-------- EXTRACTED DATA
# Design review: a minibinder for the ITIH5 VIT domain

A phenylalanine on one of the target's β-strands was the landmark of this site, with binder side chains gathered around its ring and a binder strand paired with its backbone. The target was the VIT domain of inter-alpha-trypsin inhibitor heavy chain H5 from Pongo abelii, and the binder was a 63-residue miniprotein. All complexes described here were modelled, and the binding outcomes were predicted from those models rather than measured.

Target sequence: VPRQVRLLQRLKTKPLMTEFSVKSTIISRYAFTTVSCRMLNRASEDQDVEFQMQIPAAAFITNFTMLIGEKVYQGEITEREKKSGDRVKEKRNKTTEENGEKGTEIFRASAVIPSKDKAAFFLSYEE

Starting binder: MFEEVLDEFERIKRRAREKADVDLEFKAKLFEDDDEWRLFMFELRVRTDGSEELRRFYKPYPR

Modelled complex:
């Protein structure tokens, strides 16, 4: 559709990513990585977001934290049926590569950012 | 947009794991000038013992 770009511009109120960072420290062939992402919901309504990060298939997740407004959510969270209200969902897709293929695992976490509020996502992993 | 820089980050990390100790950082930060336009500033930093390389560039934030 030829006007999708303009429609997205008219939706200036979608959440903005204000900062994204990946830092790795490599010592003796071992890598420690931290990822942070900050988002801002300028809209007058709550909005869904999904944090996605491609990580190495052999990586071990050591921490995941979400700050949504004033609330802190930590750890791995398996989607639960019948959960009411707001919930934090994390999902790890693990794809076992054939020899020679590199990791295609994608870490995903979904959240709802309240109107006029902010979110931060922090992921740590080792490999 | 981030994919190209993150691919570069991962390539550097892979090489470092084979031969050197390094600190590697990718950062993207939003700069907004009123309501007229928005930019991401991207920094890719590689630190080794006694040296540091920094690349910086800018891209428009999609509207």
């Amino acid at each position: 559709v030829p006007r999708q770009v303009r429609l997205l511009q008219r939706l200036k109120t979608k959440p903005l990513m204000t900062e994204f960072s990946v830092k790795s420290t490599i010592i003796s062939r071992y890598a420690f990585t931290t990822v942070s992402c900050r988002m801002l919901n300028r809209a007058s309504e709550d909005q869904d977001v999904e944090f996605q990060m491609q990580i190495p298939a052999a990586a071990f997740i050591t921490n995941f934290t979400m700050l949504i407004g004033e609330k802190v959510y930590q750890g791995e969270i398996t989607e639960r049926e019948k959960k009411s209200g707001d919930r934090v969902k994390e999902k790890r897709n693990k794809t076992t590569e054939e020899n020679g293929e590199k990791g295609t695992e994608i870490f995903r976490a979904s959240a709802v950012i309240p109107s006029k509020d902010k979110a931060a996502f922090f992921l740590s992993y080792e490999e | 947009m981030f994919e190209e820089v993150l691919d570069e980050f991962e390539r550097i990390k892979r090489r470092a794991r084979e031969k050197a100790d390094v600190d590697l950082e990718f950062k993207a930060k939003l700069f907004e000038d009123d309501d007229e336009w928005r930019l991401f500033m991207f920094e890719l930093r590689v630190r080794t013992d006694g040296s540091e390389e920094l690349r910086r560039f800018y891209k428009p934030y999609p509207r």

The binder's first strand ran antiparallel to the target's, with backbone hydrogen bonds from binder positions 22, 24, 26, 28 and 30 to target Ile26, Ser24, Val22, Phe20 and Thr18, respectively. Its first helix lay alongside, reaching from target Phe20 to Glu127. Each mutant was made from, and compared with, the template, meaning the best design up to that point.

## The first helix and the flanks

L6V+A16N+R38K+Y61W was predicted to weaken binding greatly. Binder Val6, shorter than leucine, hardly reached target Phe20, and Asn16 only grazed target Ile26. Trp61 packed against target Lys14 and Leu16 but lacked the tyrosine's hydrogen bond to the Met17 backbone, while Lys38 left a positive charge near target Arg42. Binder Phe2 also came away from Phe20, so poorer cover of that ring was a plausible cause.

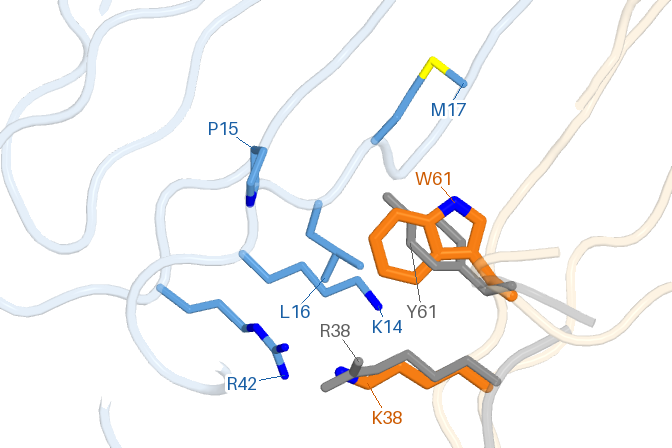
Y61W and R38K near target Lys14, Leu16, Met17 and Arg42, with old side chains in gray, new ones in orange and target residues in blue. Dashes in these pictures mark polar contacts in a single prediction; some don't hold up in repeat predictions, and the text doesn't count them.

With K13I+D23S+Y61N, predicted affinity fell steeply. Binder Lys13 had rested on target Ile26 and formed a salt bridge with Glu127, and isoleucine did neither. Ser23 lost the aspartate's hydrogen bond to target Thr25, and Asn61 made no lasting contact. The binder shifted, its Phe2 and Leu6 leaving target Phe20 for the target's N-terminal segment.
----------------
**REQUIRED WORK:**
Go through the data above and copy each line in which "first" appears.

**SOLUTION FOR THIS TASK:**
The binder's first strand ran antiparallel to the target's, with backbone hydrogen bonds from binder positions 22, 24, 26, 28 and 30 to target Ile26, Ser24, Val22, Phe20 and Thr18, respectively. Its first helix lay alongside, reaching from target Phe20 to Glu127. Each mutant was made from, and compared with, the template, meaning the best design up to that point.
## The first helix and the flanks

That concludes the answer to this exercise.